The leading edge of the cold pool is called the gust front, and along this boundary, warm, moist, less-dense air is lifted, generating new thunderstorm cells. The regeneration of storms along the gust front and balanced outflow of the cold pool allows the bow echo to reach a semi-steady state.

Hail occurs with more frequency in the United States than anywhere else in the world. Hail climatology in the US is concentrated in the eastern two-thirds of the country while hail occurrence west of the Rocky Mountains is rare. The Great Plains and the front range of the Rocky Mountains boast the most frequent and severe hail occurrence whereas eastern portions of the US experience comparatively lower hail frequency and severity.

Over the lifecycle of a long-lived supercell thunderstorm, more hailstones are grown than there are trees on the planet. Because supercells are the most prolific hail producers, they will be the focus for understanding the journey of a hailstone.

Hail Embryos

All hailstones begin as hail embryos. Most hail embryos are graupel particles, but sleet pellets, small debris, and bugs can also serve as embryos. Graupel particles are small, spongy collections of frozen water droplets.

Hail Growth

Thunderstorm updrafts ingest these hail embryos and lift them up above the freezing level where they encounter supercooled liquid water droplets. These encounters allow the embryo to grow into a hailstone. The layer within a thunderstorm updraft where this happens is known as the Hail Growth Zone (HGZ) and is typically characterized with temperatures between –10° C and –30° C.

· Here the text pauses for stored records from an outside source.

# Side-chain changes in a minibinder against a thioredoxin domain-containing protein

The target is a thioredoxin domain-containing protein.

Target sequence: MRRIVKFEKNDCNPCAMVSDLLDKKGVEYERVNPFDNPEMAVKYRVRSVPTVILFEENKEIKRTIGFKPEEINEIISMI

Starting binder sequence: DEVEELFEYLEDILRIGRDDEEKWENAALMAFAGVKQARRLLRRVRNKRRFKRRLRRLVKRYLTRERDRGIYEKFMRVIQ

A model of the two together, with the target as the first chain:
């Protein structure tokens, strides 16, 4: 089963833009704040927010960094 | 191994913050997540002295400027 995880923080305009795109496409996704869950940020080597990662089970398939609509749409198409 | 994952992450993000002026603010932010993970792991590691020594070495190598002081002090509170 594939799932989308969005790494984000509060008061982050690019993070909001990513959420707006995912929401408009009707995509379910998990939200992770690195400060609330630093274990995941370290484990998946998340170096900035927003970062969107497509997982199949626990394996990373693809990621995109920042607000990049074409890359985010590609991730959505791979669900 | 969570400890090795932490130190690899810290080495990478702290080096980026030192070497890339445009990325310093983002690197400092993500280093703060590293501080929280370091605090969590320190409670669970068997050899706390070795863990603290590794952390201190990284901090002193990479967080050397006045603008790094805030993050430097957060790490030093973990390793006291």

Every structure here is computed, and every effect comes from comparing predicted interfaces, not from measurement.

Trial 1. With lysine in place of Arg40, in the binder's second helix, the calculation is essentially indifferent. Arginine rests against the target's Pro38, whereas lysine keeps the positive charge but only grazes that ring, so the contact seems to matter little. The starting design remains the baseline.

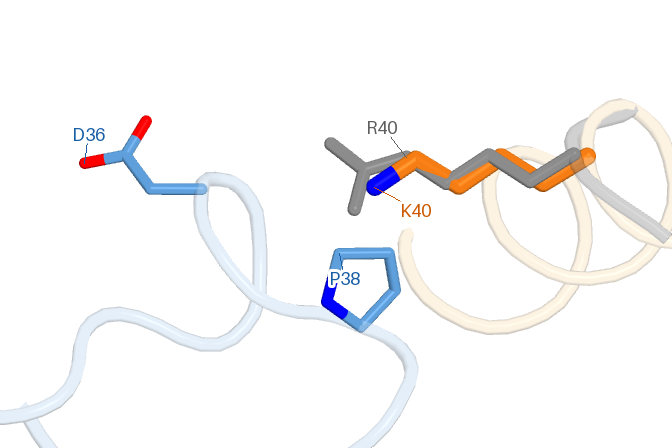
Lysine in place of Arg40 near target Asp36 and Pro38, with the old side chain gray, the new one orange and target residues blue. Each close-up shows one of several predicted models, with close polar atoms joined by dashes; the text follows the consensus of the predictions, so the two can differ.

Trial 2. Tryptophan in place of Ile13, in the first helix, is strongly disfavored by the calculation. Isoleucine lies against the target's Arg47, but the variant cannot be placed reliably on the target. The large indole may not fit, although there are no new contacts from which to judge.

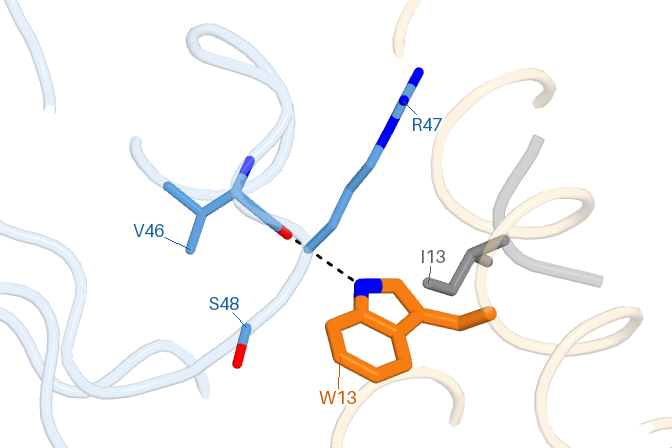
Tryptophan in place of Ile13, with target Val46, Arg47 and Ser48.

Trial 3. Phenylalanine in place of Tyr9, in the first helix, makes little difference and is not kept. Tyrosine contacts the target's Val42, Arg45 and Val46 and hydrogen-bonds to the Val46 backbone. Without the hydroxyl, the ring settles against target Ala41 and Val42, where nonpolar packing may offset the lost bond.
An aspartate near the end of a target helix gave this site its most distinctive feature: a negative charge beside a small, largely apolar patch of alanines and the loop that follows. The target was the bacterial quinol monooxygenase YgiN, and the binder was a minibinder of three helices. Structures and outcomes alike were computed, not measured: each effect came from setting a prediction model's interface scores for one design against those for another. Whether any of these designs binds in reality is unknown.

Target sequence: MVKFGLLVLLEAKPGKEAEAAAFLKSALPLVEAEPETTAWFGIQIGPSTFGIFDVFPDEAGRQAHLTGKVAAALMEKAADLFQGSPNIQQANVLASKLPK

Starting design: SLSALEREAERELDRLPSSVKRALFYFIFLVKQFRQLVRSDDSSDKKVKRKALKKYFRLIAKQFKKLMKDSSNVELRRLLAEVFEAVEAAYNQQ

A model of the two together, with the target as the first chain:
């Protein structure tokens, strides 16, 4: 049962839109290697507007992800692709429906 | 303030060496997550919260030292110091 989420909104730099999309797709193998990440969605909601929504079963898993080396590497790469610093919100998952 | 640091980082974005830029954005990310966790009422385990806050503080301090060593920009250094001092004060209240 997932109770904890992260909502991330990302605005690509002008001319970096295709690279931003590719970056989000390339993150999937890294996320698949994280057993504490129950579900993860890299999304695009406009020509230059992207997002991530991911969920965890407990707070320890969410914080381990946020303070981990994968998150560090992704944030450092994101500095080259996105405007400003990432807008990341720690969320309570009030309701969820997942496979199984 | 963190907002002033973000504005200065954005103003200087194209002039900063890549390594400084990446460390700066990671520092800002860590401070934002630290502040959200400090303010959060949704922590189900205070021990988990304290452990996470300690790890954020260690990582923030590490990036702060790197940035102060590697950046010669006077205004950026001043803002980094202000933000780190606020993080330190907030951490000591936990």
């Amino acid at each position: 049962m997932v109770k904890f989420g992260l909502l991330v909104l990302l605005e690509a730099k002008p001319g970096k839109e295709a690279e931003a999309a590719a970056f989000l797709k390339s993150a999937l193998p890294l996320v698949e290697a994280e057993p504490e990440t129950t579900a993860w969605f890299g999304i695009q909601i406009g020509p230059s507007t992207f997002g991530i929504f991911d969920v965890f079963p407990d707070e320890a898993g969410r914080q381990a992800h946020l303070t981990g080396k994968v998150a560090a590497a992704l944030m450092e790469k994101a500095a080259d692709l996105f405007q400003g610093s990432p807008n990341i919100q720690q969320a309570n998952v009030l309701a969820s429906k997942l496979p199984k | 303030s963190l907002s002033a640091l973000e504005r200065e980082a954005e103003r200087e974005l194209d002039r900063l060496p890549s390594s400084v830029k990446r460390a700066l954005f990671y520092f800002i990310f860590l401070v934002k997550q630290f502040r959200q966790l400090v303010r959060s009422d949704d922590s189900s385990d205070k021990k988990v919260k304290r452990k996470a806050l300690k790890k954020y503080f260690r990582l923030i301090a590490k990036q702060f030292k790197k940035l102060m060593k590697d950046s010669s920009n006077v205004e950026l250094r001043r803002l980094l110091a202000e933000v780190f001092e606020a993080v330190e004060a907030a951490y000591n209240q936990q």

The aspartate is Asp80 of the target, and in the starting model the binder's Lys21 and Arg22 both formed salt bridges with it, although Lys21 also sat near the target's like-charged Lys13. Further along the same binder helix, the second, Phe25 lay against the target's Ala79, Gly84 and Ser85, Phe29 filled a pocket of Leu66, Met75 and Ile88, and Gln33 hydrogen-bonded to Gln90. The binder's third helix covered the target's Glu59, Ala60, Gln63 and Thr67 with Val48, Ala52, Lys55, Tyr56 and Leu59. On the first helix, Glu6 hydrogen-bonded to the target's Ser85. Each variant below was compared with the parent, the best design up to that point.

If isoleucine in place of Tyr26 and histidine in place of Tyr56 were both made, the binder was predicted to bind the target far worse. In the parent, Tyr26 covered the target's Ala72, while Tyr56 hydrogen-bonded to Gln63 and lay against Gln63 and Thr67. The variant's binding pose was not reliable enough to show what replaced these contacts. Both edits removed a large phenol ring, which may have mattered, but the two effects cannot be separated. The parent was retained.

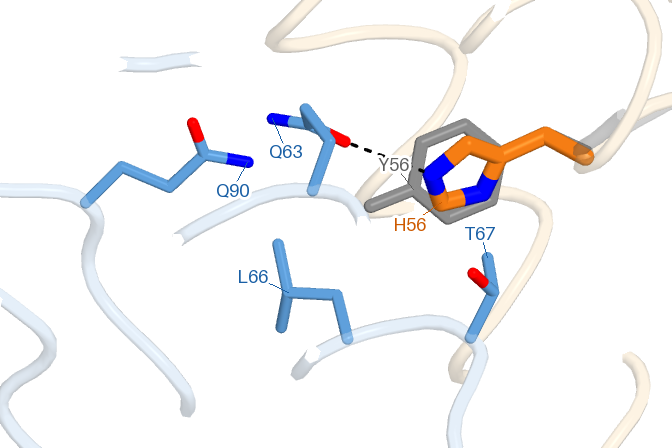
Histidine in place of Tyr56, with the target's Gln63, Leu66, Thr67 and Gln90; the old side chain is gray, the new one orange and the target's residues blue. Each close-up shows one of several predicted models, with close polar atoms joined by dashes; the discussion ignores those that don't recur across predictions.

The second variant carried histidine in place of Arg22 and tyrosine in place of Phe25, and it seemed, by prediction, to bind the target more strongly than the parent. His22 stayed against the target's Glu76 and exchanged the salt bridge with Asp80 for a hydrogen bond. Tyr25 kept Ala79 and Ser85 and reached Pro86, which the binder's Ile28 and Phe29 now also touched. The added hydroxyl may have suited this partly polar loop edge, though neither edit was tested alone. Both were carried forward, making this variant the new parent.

Supercooled water droplets in the HGZ remain as liquid water because the water molecules have difficulty arranging into the hexagonal structure of ice. When a supercooled water droplet touches a hail embryo, the droplet seemingly instantaneously turns to ice because the embryo provides a template for the droplet to build its ice structure. This process is known as accretion and is the primary way an embryo grows into a hailstone. Accretion happens at different rates within the HGZ.

There are two main types of hailstone growth: wet growth and dry growth. Factors that control the type of hailstone growth include:

• Varying rates of accretion,
• Size, temperature, and velocity of supercooled liquid water droplets.
• Temperature of the growing hailstone.

Wet growth occurs when supercooled liquid water droplets to freeze completely upon contact with the hail embryo, and the supercooled droplet has time to fill cavities within the hailstone before freezing. Wet growth is also known as high-density growth.

Conversely, dry growth occurs when growth factors allow the droplets to freeze in spherical shapes immediately upon contact with the hail embryo, leaving air pockets between each other. Dry growth is also known as low-density growth.

Wet growth appears clear, and dry growth appears as opaque, white ice. A cross-section of a hailstone tells the story of growth conditions that the hailstone went through, much like rings on a tree stump.